- [Your task]
In exact form, set down only those lines of the material that run from its first line to the line with "Here is the", inclusive.

== Segment start ==

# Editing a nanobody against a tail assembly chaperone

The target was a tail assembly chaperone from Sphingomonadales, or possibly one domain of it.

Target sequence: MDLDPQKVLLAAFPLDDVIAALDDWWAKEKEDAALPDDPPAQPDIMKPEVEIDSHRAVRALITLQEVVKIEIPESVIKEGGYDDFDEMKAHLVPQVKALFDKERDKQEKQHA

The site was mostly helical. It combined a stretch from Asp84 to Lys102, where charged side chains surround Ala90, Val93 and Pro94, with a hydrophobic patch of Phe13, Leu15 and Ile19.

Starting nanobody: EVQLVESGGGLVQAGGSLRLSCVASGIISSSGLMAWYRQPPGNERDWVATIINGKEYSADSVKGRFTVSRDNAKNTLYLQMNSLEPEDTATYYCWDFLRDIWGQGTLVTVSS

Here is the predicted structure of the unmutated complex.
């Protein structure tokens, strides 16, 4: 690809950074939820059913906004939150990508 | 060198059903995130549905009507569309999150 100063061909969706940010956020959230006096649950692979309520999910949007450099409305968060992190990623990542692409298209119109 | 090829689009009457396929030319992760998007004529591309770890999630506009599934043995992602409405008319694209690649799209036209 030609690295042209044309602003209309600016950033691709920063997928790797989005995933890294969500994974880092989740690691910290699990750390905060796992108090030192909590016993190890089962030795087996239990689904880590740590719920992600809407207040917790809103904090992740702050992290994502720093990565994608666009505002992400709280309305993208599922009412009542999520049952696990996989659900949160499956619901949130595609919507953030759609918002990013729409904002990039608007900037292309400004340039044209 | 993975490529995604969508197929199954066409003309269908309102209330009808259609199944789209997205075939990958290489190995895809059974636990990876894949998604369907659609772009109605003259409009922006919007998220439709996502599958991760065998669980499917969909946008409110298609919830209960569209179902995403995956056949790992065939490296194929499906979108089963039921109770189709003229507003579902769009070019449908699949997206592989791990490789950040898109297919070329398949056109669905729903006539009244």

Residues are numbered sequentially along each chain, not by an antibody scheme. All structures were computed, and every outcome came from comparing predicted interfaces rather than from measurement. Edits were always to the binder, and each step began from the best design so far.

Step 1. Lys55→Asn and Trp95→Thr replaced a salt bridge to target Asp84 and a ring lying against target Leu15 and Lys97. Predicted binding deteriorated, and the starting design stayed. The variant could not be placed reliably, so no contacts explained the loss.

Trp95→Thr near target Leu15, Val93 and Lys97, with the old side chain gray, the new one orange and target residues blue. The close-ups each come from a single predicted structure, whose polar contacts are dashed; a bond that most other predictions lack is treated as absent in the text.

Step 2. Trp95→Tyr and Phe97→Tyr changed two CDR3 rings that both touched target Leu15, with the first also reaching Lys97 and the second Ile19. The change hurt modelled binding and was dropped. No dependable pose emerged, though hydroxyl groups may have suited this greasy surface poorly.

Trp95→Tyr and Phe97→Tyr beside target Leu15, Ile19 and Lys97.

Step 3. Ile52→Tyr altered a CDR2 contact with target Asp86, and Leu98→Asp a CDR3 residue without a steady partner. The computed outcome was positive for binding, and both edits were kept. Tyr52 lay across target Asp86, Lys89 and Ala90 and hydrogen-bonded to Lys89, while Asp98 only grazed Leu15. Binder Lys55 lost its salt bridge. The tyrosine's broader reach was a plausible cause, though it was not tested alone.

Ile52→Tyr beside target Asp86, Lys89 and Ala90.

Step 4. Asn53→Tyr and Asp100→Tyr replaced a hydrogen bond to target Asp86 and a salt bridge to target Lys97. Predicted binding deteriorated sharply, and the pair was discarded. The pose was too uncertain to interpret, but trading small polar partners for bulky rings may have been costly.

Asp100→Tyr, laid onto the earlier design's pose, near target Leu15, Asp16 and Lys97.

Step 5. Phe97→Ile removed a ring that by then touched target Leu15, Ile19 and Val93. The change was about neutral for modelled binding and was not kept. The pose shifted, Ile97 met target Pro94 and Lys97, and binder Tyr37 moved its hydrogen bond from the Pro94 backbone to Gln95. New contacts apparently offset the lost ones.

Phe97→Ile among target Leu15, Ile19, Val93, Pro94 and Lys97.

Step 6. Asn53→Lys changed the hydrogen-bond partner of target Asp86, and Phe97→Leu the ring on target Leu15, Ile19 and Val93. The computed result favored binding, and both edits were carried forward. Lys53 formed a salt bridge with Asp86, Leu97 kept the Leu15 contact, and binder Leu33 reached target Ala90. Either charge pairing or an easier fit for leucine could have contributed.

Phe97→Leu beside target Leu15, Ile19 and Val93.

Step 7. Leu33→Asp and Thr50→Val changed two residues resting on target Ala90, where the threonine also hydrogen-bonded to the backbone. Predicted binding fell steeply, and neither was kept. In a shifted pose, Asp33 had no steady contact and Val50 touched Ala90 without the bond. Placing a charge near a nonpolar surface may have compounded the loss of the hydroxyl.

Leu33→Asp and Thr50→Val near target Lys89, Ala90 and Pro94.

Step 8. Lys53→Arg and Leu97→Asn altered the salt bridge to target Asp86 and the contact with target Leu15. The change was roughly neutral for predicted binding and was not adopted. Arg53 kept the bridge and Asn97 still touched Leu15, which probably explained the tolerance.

== Segment end ==

- [Written solution]
# Editing a nanobody against a tail assembly chaperone

The target was a tail assembly chaperone from Sphingomonadales, or possibly one domain of it.

Target sequence: MDLDPQKVLLAAFPLDDVIAALDDWWAKEKEDAALPDDPPAQPDIMKPEVEIDSHRAVRALITLQEVVKIEIPESVIKEGGYDDFDEMKAHLVPQVKALFDKERDKQEKQHA

The site was mostly helical. It combined a stretch from Asp84 to Lys102, where charged side chains surround Ala90, Val93 and Pro94, with a hydrophobic patch of Phe13, Leu15 and Ile19.

Starting nanobody: EVQLVESGGGLVQAGGSLRLSCVASGIISSSGLMAWYRQPPGNERDWVATIINGKEYSADSVKGRFTVSRDNAKNTLYLQMNSLEPEDTATYYCWDFLRDIWGQGTLVTVSS

Here is the predicted structure of the unmutated complex.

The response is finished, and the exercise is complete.